Falaksher est un mineur isolé pakistanais demandeur d'asile quelque part en Italie - mais ce pourrait être ailleurs en Europe. Viviana est une avocate méfiante, idéaliste mais non exempte de préjugés, dont la mission est de l'accompagner dans ses démarches. L'un et l'autre se jaugent, s'apprivoisent, sous le regard parfois cynique et désabusé de Paolo, responsable du centre d'accueil où se trouve Falaksher. Paolo est aussi un homme marié et l'amant de Viviana. Viviana s'éloigne de Paolo et cherche à cerner l'identité de Falaksher, avec lequel elle tisse peu à peu un lien quasi filial, qui va mener ce dernier à lui raconter sa véritable histoire.
Je vis dans une jungle est la dernière étape à ce jour d'une longue interrogation de l'auteure sur la question migratoire. On y retrouve son goût pour les personnages ambigus, dont elle fouille l'humanité en même temps qu'elle amène le spectateur égaré sur le chemin toujours sinueux de l'empathie, un don du dialogue qui dans la confrontation cherche la reconnaissance de soi et de l'autre, une approche de l'Histoire racontée et vécue par des anonymes, qui donnent vie à l'actualité comme aux chronologies officielles.
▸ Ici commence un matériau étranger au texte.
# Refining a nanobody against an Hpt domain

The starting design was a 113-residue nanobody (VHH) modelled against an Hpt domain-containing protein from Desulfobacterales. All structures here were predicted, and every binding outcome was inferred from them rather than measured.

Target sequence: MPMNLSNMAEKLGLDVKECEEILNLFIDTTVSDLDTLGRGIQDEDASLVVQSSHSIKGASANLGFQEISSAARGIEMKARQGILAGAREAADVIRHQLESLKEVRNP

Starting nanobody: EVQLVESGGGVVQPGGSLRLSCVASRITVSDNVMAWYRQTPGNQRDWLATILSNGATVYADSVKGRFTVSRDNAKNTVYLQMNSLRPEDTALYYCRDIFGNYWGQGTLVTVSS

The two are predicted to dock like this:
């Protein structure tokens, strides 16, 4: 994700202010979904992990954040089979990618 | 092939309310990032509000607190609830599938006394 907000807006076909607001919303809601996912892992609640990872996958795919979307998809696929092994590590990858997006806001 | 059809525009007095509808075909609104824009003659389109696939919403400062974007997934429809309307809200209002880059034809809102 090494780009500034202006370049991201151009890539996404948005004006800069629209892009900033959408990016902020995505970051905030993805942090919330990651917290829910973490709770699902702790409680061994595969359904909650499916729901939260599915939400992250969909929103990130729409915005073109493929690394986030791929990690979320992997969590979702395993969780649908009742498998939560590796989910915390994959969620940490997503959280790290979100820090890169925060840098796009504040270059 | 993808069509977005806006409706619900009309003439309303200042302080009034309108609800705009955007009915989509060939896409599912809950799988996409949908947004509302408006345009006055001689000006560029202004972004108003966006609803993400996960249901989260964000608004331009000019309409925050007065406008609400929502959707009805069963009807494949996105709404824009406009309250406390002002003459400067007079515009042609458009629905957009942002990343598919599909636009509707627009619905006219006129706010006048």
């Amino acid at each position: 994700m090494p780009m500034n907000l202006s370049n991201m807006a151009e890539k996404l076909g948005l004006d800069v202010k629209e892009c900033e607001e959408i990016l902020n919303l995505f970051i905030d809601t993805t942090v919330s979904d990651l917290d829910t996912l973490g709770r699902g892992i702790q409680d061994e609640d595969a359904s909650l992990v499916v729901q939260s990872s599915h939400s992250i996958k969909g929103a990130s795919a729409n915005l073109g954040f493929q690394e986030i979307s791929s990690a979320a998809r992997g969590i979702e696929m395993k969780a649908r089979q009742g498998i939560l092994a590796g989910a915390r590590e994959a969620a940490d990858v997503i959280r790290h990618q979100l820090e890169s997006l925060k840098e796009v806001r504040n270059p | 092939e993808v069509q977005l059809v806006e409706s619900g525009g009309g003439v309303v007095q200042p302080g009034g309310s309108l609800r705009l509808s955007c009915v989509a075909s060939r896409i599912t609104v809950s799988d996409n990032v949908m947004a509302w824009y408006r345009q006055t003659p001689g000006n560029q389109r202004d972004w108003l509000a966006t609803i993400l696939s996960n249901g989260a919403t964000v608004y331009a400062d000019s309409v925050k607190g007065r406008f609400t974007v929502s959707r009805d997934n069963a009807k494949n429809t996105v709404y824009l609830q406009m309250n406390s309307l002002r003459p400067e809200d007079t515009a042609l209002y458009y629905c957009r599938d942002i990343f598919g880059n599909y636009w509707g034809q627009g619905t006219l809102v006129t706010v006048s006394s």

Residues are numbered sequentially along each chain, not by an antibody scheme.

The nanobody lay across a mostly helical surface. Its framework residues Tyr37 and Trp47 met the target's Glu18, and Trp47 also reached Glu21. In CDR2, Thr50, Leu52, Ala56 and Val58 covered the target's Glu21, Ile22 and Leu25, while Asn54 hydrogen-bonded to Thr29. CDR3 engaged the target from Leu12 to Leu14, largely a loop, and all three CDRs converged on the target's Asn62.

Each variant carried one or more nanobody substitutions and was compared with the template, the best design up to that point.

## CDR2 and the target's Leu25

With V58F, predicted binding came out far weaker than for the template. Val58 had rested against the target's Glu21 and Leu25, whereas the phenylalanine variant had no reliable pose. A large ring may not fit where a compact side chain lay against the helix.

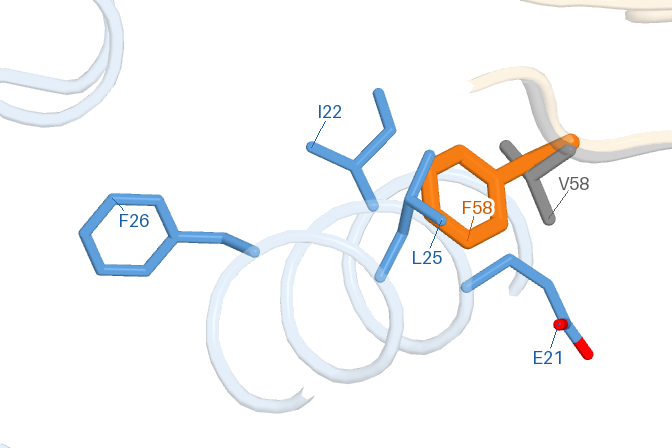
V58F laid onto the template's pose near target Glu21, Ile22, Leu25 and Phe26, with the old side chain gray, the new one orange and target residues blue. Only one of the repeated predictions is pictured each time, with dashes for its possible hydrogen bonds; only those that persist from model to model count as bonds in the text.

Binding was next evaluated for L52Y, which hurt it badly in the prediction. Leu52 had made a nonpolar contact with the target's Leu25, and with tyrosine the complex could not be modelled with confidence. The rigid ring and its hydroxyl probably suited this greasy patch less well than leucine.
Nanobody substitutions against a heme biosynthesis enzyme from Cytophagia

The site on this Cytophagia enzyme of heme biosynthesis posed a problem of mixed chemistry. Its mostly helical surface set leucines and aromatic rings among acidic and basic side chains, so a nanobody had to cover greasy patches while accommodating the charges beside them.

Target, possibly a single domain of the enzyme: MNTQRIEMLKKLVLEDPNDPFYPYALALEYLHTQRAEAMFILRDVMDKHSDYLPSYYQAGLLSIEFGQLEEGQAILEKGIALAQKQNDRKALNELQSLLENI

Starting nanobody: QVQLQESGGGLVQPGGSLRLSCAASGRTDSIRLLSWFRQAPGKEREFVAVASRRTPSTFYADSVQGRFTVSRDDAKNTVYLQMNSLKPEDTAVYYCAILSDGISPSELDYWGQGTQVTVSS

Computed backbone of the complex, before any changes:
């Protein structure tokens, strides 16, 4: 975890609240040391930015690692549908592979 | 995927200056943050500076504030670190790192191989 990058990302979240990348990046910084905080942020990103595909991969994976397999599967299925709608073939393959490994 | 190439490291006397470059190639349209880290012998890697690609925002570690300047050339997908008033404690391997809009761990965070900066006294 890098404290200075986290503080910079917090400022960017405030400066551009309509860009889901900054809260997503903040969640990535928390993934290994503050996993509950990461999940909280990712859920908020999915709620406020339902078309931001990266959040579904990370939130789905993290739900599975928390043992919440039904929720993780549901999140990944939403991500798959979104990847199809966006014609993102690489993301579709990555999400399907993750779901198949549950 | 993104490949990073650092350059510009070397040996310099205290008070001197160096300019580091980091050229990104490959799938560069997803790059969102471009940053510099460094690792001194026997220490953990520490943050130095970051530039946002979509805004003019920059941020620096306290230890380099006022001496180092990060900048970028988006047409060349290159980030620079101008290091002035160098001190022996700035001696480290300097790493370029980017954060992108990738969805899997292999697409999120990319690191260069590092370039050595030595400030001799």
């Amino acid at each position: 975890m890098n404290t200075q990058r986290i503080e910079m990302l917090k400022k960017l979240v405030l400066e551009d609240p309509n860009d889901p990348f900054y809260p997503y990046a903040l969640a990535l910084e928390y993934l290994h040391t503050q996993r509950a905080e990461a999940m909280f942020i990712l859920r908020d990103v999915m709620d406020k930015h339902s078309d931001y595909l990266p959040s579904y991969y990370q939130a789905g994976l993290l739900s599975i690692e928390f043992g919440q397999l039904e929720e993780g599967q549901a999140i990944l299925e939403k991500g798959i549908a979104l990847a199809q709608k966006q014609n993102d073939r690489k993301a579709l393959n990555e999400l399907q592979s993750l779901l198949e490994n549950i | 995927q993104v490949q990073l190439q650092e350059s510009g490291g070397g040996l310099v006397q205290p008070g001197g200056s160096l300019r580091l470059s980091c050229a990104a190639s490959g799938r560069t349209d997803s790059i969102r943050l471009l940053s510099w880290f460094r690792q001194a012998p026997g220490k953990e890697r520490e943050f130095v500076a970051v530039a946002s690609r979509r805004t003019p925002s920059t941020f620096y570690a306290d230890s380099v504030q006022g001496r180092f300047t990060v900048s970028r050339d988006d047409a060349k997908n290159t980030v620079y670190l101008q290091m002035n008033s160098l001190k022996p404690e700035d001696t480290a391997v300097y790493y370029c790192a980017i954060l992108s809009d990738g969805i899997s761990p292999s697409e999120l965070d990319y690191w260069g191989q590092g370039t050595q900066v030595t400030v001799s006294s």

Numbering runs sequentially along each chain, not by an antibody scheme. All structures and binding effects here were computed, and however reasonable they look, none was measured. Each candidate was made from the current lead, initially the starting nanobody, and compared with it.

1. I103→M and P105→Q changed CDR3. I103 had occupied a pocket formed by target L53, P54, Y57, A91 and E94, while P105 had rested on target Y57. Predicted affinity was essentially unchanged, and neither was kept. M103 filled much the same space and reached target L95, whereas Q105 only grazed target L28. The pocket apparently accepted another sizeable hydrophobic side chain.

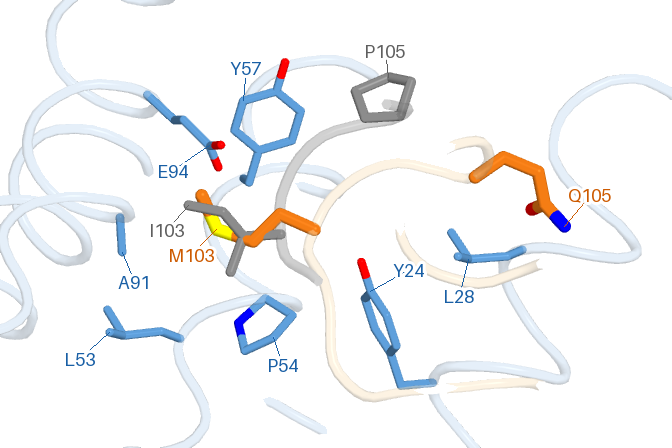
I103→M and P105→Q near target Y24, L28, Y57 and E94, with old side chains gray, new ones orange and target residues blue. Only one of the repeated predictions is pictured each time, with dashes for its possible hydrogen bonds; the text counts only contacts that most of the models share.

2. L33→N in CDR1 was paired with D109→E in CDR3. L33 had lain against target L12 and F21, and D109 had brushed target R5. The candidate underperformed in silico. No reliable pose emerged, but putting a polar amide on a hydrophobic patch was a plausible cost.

Riche d'un vécu et d'une recherche documentaire précise mais surtout patiemment sédimentée, d'où le ton juste, aussitôt familier des dialogues, ce drame constitue une approche subtile et intime d'un phénomène majeur des deux dernières décennies. Loin des clichés médiatiques et de l'approche globalisante, il nous rappelle que la rencontre est avant tout une affaire d'individus pris dans un faisceau de circonstances très large, fait de cultures, de genres, de générations, mais aussi d'une foule de détails intimes, uniques autant qu'insaisissables.